→ **Your task**
Give the lines of the material verbatim, from the first line to the line with "The two are", including both.

──────

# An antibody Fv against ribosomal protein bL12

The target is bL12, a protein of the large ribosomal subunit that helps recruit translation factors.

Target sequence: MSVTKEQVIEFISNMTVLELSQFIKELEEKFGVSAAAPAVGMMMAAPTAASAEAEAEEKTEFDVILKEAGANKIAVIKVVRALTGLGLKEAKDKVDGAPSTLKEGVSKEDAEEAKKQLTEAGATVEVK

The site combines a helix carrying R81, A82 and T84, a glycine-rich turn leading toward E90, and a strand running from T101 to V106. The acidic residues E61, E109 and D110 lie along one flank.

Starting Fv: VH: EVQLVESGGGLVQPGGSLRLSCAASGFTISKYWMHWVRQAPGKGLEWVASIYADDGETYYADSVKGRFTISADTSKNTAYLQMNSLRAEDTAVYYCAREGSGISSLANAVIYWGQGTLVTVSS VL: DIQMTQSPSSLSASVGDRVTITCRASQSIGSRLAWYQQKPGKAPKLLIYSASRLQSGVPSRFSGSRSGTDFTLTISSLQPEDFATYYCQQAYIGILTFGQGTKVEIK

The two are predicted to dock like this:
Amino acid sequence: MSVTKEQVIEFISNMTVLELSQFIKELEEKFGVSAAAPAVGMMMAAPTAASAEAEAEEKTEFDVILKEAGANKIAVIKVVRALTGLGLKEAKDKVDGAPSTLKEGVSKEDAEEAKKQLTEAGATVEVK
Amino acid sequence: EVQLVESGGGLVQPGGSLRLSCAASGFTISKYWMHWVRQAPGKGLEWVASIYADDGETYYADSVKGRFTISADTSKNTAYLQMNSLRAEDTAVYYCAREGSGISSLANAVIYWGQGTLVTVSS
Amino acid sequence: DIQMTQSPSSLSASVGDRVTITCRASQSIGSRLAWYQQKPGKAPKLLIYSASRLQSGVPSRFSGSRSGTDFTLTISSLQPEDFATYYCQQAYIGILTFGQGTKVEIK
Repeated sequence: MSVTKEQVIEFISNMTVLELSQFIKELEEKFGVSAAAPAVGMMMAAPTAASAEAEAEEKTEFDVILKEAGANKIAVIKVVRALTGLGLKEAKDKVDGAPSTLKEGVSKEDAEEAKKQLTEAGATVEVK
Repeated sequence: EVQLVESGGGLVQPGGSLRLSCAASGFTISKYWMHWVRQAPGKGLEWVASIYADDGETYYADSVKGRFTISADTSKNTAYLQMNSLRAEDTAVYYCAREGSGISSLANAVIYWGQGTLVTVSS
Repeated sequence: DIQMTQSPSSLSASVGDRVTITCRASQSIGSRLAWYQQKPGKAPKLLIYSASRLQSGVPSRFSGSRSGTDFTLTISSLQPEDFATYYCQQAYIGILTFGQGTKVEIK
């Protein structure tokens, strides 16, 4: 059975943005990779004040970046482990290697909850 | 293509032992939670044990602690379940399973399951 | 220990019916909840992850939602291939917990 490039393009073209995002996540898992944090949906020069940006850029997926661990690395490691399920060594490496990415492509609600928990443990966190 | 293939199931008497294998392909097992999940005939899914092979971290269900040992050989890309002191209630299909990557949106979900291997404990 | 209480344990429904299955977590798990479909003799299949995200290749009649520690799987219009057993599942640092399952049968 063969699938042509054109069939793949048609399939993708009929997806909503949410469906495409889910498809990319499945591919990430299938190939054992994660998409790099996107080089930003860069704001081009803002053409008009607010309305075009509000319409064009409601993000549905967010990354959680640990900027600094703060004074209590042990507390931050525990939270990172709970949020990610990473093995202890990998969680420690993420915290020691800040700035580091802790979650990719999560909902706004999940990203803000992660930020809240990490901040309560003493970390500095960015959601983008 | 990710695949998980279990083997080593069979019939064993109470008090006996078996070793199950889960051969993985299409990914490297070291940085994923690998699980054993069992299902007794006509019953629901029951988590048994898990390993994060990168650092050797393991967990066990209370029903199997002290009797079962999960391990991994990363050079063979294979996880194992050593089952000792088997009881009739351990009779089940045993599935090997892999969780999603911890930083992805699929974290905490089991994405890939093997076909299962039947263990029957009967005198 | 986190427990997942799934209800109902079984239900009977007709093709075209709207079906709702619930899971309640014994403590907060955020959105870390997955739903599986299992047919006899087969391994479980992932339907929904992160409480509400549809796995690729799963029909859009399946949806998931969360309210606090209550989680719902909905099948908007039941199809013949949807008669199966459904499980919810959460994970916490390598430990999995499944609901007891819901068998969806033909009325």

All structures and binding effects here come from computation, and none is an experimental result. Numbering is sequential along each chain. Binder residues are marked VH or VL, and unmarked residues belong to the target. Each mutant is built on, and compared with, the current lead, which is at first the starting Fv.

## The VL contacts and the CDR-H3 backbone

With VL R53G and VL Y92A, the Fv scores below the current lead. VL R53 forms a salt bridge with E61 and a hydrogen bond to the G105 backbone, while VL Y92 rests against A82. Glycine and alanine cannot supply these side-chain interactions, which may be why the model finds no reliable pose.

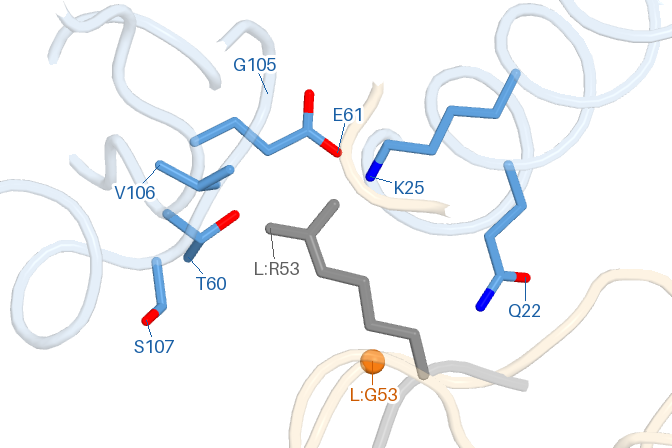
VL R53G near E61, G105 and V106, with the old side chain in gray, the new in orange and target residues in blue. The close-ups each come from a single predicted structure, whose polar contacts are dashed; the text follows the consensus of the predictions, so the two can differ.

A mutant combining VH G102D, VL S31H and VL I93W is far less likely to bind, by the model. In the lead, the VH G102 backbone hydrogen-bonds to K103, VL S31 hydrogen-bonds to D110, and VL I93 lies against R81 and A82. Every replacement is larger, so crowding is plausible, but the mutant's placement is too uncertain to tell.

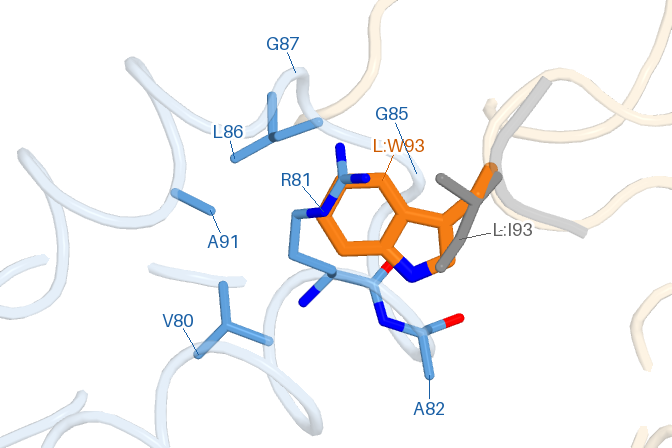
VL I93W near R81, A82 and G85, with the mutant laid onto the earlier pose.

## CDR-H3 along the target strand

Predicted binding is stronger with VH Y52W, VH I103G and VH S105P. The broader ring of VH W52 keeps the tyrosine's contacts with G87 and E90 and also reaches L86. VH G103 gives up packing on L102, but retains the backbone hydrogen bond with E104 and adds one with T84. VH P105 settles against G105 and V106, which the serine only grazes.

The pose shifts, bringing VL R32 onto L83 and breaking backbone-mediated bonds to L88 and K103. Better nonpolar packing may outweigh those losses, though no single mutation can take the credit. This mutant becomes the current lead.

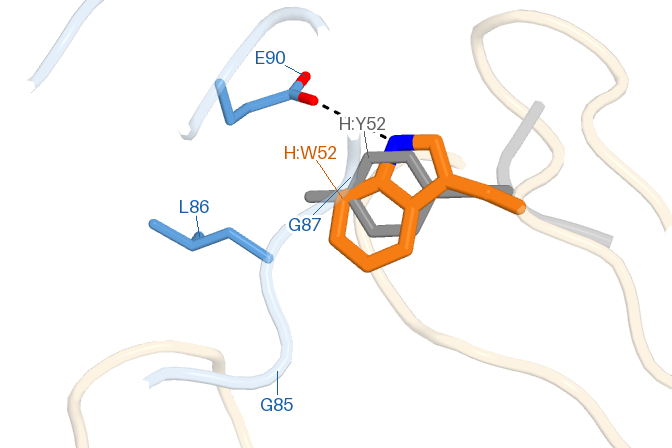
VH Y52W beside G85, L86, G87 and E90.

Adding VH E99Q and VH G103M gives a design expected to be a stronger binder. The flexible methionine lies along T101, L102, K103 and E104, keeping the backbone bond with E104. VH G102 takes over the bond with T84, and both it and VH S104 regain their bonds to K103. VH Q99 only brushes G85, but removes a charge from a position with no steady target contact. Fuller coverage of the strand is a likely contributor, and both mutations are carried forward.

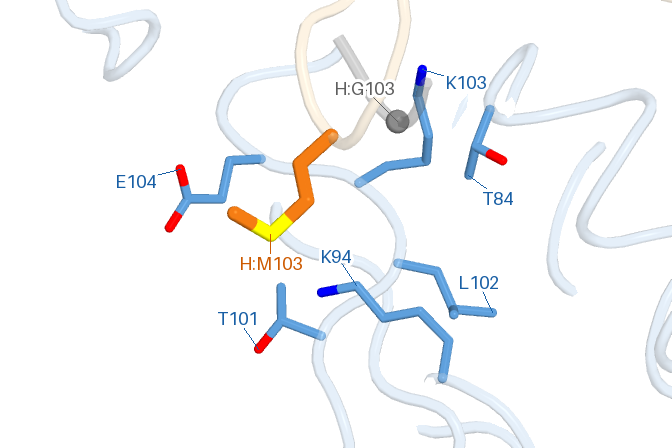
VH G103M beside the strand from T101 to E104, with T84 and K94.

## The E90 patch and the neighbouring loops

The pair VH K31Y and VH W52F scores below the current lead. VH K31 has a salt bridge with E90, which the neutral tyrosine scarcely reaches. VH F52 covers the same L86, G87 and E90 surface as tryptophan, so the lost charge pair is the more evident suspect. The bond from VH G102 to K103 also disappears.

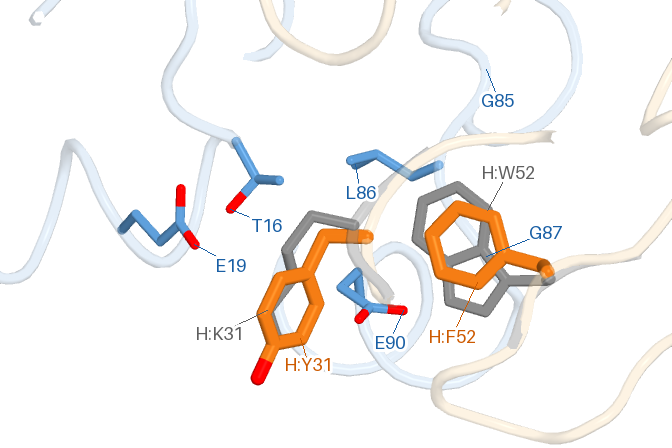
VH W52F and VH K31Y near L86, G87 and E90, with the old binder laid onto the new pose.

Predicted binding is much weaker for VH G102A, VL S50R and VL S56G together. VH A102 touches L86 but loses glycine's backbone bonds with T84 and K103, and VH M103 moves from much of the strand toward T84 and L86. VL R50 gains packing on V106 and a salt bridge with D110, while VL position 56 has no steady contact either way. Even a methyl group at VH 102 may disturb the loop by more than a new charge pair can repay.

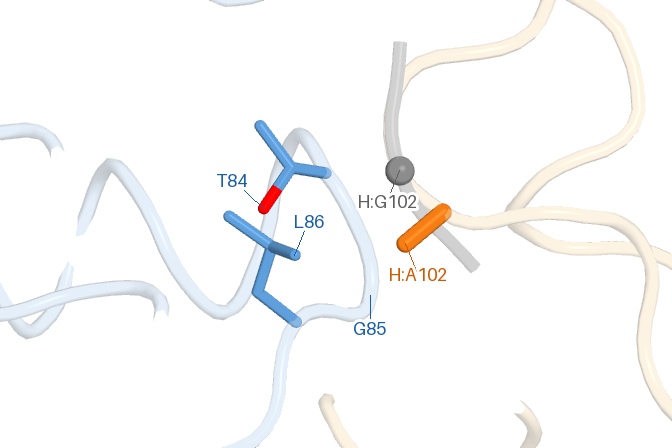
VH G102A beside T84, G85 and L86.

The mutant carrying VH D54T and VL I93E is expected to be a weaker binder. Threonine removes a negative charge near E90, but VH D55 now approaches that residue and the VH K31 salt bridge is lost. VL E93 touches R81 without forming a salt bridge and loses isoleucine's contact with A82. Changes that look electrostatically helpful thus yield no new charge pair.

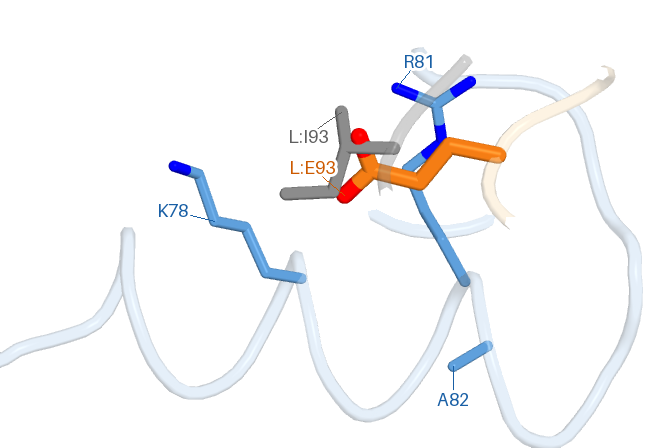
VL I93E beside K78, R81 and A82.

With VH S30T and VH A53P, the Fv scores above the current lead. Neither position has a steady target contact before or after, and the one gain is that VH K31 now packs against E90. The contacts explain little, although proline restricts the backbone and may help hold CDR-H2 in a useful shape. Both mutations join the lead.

──────

→ **Result for this task**
# An antibody Fv against ribosomal protein bL12

The target is bL12, a protein of the large ribosomal subunit that helps recruit translation factors.

Target sequence: MSVTKEQVIEFISNMTVLELSQFIKELEEKFGVSAAAPAVGMMMAAPTAASAEAEAEEKTEFDVILKEAGANKIAVIKVVRALTGLGLKEAKDKVDGAPSTLKEGVSKEDAEEAKKQLTEAGATVEVK

The site combines a helix carrying R81, A82 and T84, a glycine-rich turn leading toward E90, and a strand running from T101 to V106. The acidic residues E61, E109 and D110 lie along one flank.

Starting Fv: VH: EVQLVESGGGLVQPGGSLRLSCAASGFTISKYWMHWVRQAPGKGLEWVASIYADDGETYYADSVKGRFTISADTSKNTAYLQMNSLRAEDTAVYYCAREGSGISSLANAVIYWGQGTLVTVSS VL: DIQMTQSPSSLSASVGDRVTITCRASQSIGSRLAWYQQKPGKAPKLLIYSASRLQSGVPSRFSGSRSGTDFTLTISSLQPEDFATYYCQQAYIGILTFGQGTKVEIK

The two are predicted to dock like this:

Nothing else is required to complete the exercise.